What you are asked to do: Among the entries below, how many lines include "isoleucine"? Answer with the number only.

[[ Records for this task open ]]

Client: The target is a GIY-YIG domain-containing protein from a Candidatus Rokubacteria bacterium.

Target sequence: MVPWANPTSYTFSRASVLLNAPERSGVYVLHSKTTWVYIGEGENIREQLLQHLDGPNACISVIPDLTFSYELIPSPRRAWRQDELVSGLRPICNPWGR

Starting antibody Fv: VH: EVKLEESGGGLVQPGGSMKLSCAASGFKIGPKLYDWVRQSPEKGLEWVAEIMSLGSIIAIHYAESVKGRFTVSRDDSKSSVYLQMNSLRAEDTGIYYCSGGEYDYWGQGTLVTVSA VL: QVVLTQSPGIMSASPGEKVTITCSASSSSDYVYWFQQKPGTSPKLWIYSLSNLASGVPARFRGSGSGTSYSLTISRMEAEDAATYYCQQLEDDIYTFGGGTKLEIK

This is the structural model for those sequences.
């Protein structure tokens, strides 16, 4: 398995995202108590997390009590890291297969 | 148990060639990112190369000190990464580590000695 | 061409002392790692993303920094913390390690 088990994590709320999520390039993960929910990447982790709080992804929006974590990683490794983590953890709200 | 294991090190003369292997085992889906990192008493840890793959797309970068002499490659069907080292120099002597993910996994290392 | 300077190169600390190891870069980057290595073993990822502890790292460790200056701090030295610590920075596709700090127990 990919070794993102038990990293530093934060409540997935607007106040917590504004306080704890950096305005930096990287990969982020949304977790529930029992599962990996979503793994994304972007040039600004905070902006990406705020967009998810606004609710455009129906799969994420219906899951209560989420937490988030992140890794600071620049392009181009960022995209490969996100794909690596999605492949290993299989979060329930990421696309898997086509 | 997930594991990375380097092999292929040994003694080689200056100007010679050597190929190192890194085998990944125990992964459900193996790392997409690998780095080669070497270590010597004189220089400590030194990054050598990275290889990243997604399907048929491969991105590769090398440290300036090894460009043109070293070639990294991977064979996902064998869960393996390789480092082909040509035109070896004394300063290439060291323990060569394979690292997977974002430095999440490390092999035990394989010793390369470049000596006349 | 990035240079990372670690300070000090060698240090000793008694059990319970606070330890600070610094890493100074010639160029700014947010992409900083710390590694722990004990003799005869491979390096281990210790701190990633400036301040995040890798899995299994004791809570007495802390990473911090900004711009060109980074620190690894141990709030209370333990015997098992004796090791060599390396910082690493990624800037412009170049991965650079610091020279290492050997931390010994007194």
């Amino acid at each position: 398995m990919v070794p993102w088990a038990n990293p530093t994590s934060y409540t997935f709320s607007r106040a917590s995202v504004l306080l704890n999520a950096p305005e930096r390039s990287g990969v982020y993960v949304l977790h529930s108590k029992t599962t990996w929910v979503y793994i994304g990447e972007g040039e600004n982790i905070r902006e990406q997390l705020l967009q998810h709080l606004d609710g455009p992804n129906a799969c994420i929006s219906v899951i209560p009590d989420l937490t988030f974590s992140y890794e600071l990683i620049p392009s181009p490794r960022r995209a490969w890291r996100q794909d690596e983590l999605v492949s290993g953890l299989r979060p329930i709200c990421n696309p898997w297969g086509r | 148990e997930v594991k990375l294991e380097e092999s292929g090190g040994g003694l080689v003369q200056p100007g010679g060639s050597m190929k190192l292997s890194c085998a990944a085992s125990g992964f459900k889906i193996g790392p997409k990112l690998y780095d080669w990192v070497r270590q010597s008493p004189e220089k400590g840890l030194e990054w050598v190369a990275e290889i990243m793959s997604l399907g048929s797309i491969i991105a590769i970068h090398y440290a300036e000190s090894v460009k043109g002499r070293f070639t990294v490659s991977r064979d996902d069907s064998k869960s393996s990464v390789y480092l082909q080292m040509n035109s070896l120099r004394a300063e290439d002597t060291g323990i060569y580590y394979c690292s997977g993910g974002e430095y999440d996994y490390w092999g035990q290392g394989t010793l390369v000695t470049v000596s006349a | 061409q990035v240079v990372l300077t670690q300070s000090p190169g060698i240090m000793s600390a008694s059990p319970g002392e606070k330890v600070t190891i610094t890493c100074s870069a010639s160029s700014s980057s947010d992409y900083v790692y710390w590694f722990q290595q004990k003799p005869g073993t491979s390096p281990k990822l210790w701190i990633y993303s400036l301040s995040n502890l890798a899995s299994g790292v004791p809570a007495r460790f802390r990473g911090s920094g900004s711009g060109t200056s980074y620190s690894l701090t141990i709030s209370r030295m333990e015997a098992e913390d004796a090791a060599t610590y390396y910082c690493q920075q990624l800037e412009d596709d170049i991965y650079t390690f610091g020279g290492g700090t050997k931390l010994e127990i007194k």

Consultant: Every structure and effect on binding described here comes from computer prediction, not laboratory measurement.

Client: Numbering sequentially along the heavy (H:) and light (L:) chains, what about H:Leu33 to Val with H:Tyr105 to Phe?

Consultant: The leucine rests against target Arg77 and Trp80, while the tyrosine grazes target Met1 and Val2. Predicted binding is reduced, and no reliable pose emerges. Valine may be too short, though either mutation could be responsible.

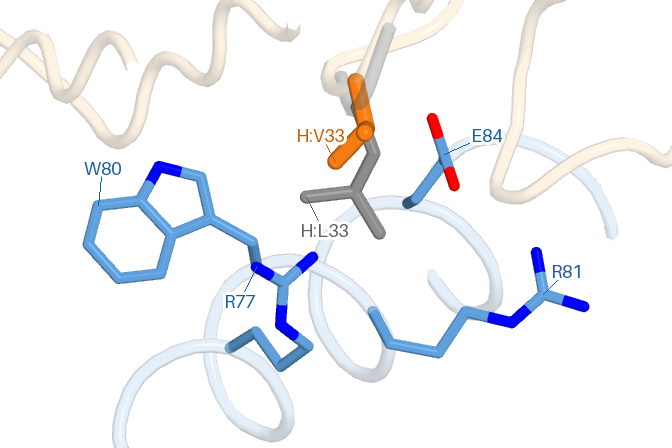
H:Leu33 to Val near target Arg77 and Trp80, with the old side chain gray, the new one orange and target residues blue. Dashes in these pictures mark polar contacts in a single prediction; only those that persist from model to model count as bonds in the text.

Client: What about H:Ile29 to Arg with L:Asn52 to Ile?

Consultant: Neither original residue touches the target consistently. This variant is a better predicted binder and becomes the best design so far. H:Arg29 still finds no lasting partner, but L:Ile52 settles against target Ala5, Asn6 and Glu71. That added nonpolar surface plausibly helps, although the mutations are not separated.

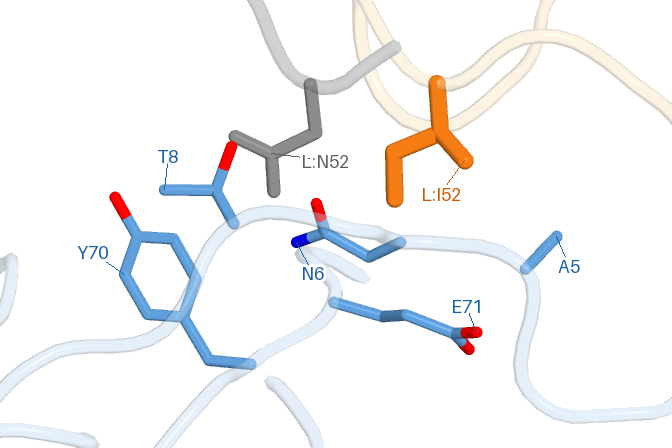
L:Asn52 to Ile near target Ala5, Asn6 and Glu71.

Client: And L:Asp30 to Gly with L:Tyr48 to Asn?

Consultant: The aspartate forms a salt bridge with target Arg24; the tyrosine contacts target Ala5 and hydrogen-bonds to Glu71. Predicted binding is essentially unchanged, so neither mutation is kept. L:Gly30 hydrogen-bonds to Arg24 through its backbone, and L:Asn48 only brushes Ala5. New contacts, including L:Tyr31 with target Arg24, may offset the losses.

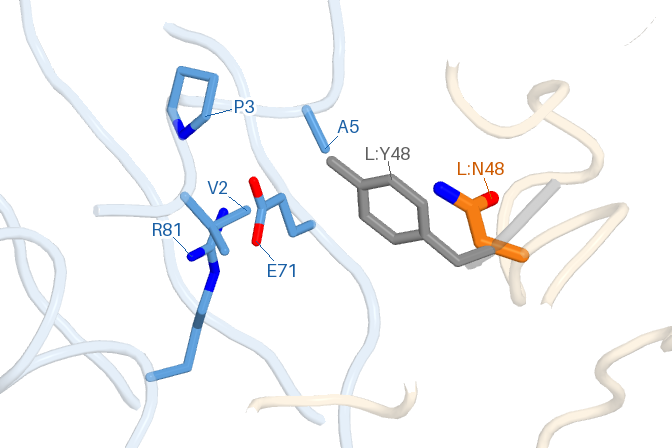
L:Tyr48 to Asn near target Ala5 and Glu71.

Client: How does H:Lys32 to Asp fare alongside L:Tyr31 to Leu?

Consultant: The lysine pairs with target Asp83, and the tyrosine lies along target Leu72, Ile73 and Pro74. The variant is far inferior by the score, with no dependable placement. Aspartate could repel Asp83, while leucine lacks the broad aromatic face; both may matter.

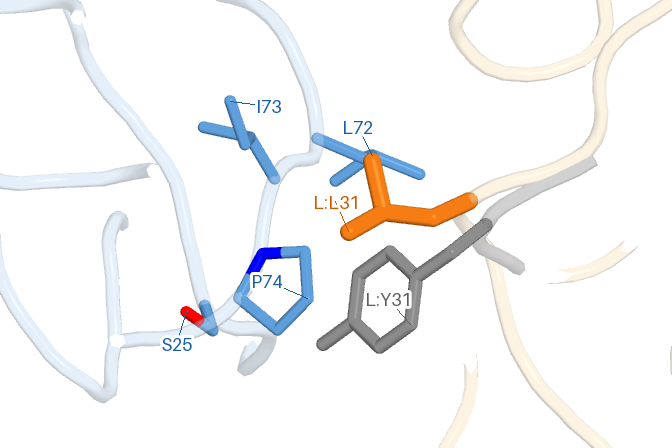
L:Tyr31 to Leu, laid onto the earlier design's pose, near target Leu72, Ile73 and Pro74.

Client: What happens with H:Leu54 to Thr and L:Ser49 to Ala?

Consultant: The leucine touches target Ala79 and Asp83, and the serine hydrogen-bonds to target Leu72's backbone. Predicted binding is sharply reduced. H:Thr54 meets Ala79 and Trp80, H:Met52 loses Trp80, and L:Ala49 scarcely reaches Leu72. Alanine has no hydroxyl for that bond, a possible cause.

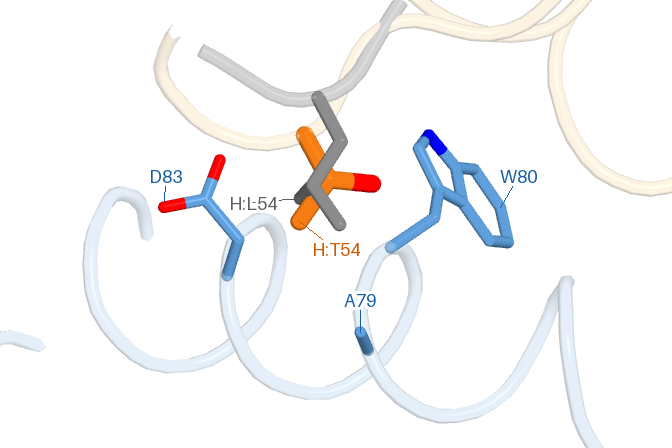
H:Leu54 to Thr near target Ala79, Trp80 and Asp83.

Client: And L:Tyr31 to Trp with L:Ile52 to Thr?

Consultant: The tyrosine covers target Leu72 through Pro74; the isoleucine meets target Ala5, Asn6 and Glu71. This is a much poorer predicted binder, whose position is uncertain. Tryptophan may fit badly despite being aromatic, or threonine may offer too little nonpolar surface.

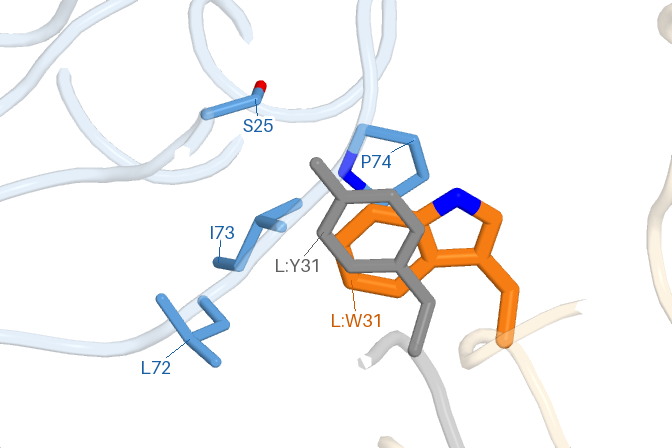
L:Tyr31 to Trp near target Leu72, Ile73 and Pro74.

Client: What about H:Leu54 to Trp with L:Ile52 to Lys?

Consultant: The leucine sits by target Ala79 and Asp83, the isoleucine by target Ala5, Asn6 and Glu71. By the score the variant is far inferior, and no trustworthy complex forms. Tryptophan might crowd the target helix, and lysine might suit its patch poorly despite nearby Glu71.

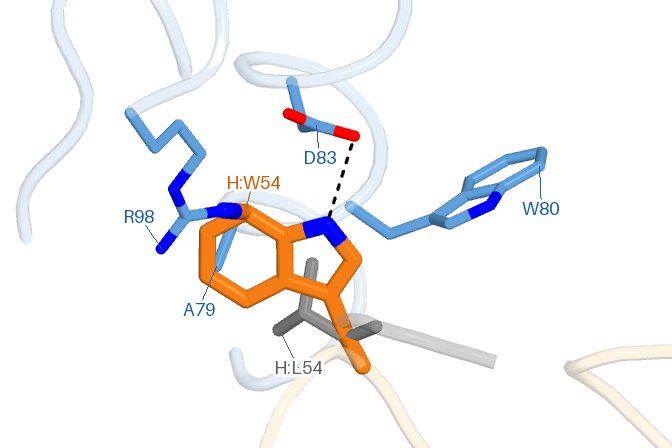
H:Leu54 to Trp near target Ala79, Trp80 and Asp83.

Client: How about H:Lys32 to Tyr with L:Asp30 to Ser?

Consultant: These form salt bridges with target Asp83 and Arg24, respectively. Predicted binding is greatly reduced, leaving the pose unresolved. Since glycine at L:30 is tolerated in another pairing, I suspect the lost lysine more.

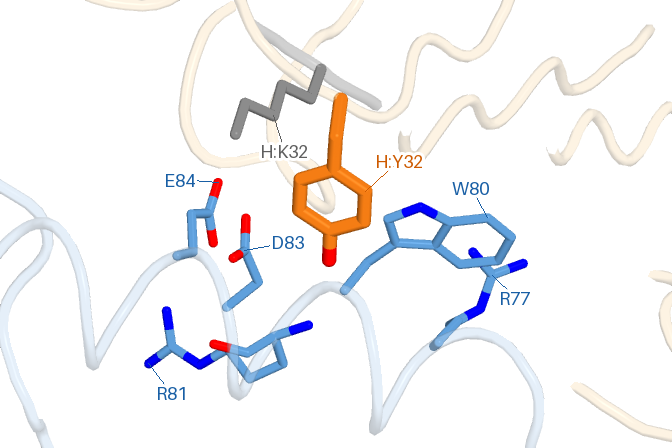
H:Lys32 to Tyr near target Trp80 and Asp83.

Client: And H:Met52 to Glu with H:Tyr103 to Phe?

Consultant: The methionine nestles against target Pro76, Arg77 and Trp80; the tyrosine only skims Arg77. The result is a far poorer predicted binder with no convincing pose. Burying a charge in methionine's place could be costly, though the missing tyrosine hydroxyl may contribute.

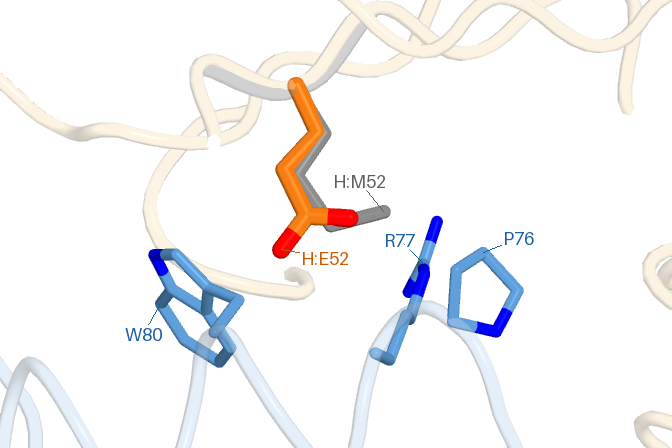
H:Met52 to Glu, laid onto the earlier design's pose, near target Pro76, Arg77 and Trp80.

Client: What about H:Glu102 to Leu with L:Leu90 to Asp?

[[ Records for this task closed ]]

Solution for this problem: 2